[Stored items]

# # # # # # #

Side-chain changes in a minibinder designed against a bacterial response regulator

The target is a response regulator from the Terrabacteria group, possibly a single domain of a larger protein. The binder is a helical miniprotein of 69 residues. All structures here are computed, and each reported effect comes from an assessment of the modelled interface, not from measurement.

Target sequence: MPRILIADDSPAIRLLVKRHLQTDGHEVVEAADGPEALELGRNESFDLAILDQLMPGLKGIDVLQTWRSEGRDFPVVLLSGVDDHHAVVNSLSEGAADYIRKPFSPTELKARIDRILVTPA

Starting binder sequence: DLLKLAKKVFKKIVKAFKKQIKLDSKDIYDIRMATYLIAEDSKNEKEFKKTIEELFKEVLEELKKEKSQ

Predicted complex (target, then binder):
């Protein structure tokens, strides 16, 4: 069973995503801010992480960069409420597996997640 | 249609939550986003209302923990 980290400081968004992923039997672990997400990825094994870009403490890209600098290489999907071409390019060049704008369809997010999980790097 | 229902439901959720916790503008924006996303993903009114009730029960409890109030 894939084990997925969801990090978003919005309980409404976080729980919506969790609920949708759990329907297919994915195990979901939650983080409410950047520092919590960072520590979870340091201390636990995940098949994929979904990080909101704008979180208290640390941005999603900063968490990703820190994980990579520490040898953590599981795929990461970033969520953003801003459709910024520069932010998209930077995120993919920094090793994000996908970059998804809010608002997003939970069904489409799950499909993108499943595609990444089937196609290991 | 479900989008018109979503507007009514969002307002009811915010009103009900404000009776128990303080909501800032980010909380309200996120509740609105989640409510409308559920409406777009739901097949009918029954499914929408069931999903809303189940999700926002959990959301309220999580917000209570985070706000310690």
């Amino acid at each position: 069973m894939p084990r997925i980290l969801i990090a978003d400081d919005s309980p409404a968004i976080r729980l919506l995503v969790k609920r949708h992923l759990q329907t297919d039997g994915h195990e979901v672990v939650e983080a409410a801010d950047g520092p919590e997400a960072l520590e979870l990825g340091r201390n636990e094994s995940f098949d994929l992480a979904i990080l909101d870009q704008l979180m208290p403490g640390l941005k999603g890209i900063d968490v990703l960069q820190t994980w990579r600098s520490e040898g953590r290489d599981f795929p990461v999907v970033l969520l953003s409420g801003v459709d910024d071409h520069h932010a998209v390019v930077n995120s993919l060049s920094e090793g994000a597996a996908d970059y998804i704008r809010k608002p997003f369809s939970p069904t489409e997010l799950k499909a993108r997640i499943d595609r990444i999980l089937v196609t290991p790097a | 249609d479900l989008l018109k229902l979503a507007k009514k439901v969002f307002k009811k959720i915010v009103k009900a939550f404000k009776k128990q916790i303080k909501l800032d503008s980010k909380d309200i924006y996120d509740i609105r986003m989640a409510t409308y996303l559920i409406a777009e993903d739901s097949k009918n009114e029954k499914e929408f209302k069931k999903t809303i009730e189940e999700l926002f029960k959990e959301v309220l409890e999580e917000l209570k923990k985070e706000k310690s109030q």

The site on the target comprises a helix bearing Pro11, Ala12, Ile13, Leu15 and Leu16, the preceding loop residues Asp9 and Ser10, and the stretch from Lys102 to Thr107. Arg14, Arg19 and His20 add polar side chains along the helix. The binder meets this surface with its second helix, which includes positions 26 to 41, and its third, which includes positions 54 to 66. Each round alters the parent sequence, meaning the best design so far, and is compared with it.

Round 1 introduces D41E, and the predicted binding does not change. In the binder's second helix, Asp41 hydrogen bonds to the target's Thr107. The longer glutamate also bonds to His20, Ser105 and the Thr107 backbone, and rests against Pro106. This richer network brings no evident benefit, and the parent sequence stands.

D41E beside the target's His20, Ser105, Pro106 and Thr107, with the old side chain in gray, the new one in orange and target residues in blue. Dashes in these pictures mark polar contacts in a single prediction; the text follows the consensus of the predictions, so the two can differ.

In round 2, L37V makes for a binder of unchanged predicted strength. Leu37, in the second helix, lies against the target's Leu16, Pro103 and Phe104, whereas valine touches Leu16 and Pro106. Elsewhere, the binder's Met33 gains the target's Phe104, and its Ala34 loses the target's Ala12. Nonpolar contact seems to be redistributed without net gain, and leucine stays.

# # # # # # #

**Activity**
The expected result is a copy of each line in the records where "residues" appears.

**Response to the task**
The target is a response regulator from the Terrabacteria group, possibly a single domain of a larger protein. The binder is a helical miniprotein of 69 residues. All structures here are computed, and each reported effect comes from an assessment of the modelled interface, not from measurement.
The site on the target comprises a helix bearing Pro11, Ala12, Ile13, Leu15 and Leu16, the preceding loop residues Asp9 and Ser10, and the stretch from Lys102 to Thr107. Arg14, Arg19 and His20 add polar side chains along the helix. The binder meets this surface with its second helix, which includes positions 26 to 41, and its third, which includes positions 54 to 66. Each round alters the parent sequence, meaning the best design so far, and is compared with it.
D41E beside the target's His20, Ser105, Pro106 and Thr107, with the old side chain in gray, the new one in orange and target residues in blue. Dashes in these pictures mark polar contacts in a single prediction; the text follows the consensus of the predictions, so the two can differ.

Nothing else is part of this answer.